En allongeant les carrières de trois mois par an pendant 20 ans, les travailleurs les plus jeunes seraient les plus impactés par une telle réforme des retraites. / © Studio Republic / Unsplash
Grâce à ses estimations, l'IGSS constate logiquement que prolonger les carrières augmenterait le nombre de personnes qui cotisent et réduirait le nombre de retraités : en 2035, le pays gagnerait 24.000 cotisants de plus en 2035 et 18.000 retraités de moins. Jusqu'à 117.000 travailleurs supplémentaires en 2070 pour 129.000 pensionnés en moins.
Des projections à moyen et long terme donc.
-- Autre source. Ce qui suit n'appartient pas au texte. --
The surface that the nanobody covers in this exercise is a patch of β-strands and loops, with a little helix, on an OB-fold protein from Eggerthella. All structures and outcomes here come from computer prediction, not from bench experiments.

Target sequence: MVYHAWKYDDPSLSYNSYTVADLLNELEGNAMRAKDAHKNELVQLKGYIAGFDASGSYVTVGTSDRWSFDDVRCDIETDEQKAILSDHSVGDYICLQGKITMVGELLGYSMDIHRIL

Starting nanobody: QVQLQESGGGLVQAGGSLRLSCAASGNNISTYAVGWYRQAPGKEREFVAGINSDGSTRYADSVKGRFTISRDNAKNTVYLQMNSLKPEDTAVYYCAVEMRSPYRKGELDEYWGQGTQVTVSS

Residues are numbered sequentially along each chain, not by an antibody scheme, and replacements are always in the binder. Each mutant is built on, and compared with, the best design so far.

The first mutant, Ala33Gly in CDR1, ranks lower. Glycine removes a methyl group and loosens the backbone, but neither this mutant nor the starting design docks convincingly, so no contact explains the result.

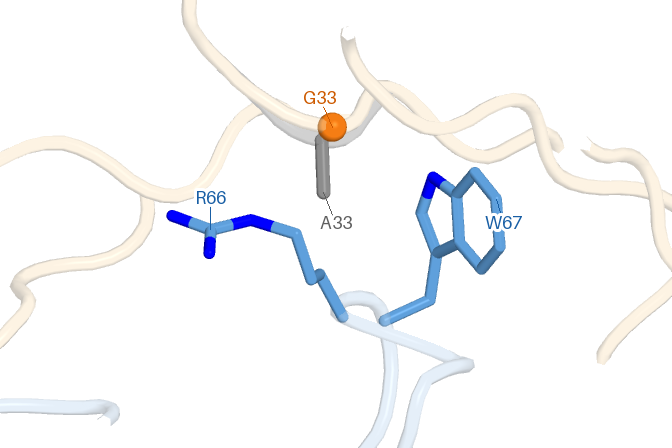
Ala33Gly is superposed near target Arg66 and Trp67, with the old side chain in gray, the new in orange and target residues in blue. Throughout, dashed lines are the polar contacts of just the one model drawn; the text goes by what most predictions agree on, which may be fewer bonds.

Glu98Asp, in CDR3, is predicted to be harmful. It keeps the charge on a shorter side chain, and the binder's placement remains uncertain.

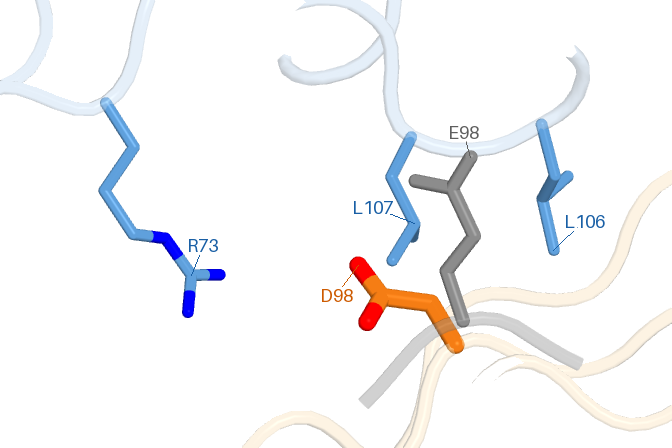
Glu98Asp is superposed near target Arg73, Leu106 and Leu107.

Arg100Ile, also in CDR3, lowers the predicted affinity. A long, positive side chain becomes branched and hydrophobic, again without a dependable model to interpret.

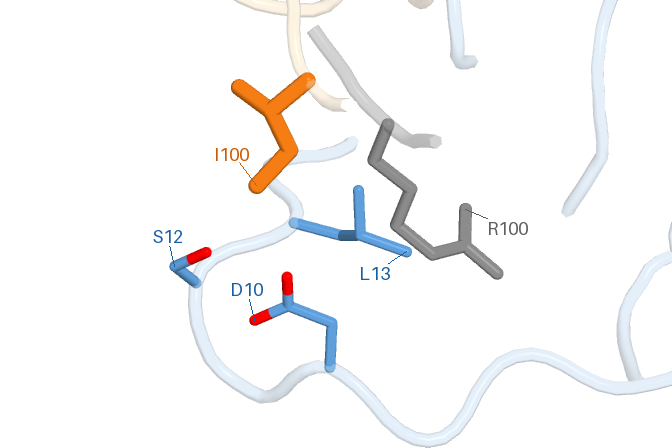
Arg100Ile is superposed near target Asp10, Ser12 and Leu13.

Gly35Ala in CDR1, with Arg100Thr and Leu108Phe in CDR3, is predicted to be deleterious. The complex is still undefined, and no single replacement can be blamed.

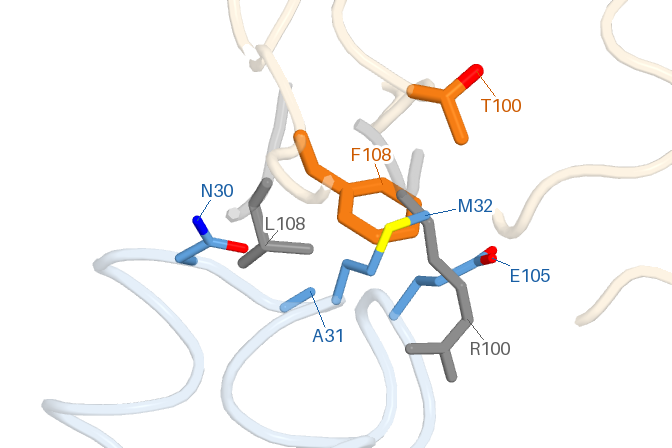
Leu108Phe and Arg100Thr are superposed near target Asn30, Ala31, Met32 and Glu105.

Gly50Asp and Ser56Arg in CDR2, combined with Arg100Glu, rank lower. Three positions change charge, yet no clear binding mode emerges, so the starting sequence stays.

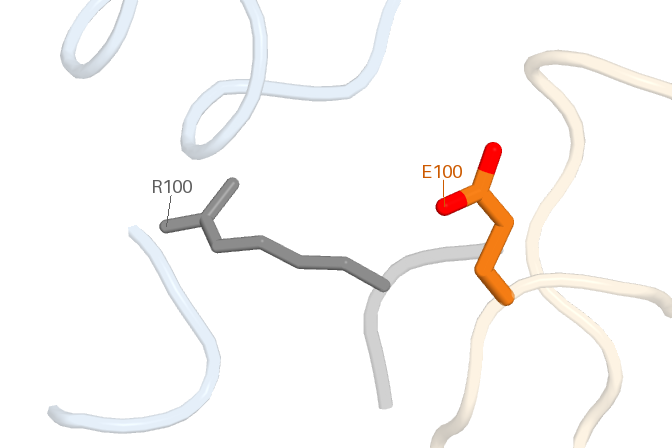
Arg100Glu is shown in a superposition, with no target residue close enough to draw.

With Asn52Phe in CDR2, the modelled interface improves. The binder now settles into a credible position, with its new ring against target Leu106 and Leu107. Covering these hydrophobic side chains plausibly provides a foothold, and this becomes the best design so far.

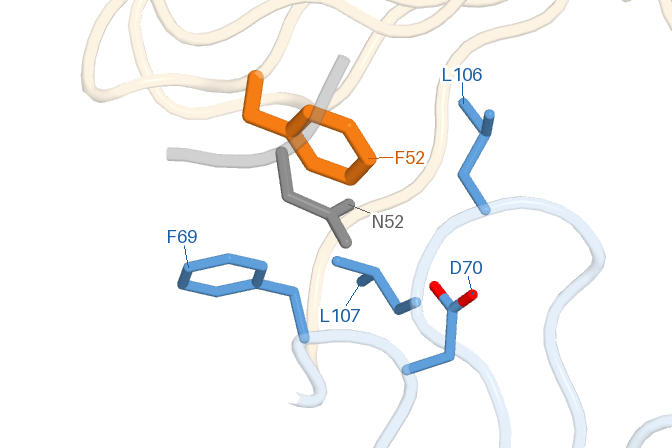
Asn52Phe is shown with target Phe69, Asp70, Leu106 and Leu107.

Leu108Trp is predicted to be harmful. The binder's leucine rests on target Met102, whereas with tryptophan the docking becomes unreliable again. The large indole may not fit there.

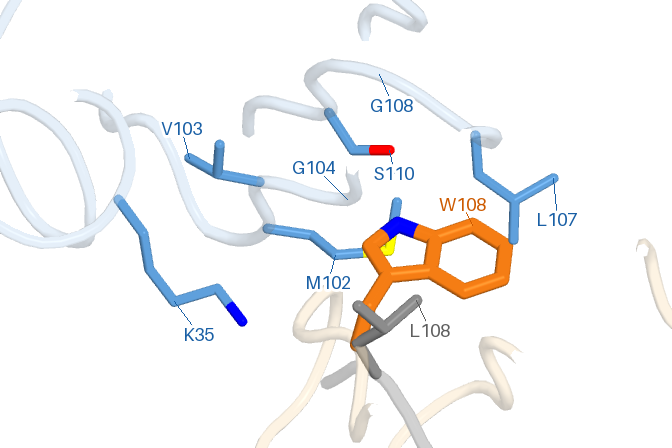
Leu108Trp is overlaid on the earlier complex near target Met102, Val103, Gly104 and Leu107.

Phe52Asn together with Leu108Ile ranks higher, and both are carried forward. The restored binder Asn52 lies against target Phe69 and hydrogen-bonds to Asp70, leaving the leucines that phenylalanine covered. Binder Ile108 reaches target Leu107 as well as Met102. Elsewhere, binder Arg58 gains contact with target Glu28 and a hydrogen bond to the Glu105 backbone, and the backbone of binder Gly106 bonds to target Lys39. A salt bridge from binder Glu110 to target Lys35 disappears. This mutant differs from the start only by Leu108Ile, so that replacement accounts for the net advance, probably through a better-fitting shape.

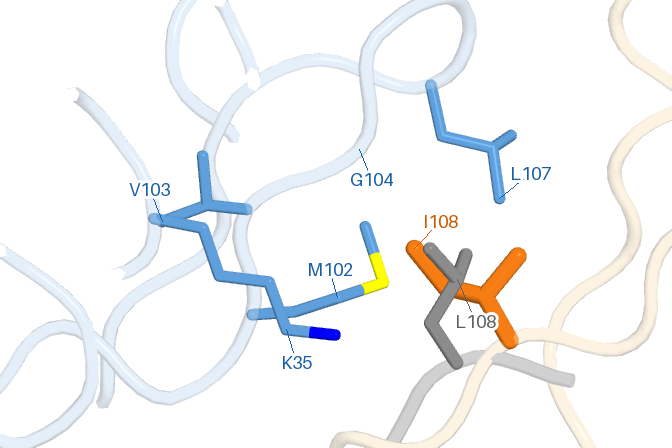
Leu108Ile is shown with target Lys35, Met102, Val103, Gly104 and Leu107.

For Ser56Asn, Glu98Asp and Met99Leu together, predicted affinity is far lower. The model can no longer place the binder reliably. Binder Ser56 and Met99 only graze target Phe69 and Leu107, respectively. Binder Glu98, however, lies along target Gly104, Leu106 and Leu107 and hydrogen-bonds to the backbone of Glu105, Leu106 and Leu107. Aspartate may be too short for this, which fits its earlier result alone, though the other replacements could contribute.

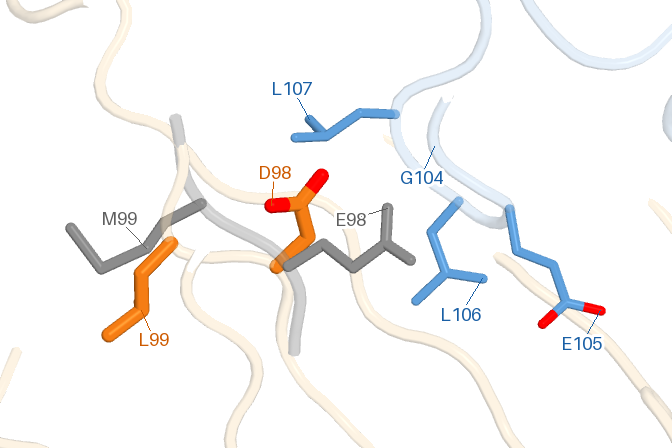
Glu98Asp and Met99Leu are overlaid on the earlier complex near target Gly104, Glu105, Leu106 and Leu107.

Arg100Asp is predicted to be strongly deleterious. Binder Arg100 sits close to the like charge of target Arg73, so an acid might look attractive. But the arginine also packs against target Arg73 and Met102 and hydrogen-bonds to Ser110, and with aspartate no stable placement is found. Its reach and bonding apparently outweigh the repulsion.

Travailler plus longtemps ne protégera pas le système des retraites
L'IGSS constate que ce changement provoquerait deux effets qui se "contrebalancent": d'un côté, les dépenses seraient amoindries les premières années, car les travailleurs resteraient en poste. De l'autre, les dépenses augmenteraient ensuite car les carrières seraient plus longues et les retraites moyennes plus élevées.
Les deux scénarios étudiés ont un autre défaut : quoiqu'il arrive avec cette option, le système basculerait dans le rouge. Travailler cinq ans de plus ne ferait que retarder l'échéance... de quatre à cinq ans environ. Si rien n'est fait pour les retraites du Luxembourg, ce qui "n'est pas une option" a rappelé la ministre de la Sécurité sociale Martine Deprez, la réserve sera vide en 2045. En cotisant cinq ans de plus (scénario "Prolongation"), l'IGSS repousse cette bascule à 2050. Et même 2048 si l'allongement des carrières limite les recrutements du pays. Tout le contraire du financement "durable" des pensions voulu par le gouvernement.
Comme RTL Infos le rapportait dans cet article, la réforme des retraites ne pourra donc pas reposer sur une mesure unique. Aussi forte et abrupte soit-elle, comme l'a été la proposition de Luc Frieden.
Travailler cinq ans de plus ? Insuffisant. Passer les cotisations à 11% ? Insuffisant. La réforme des retraites, qui arrivera, c'est une certitude, devra bien s'appuyer sur plusieurs changements. Un cocktail d'ingrédients compliqué à mettre au point et qui, en fonction de l'issue des dernières négociations, pourrait avoir un goût amer pour certains.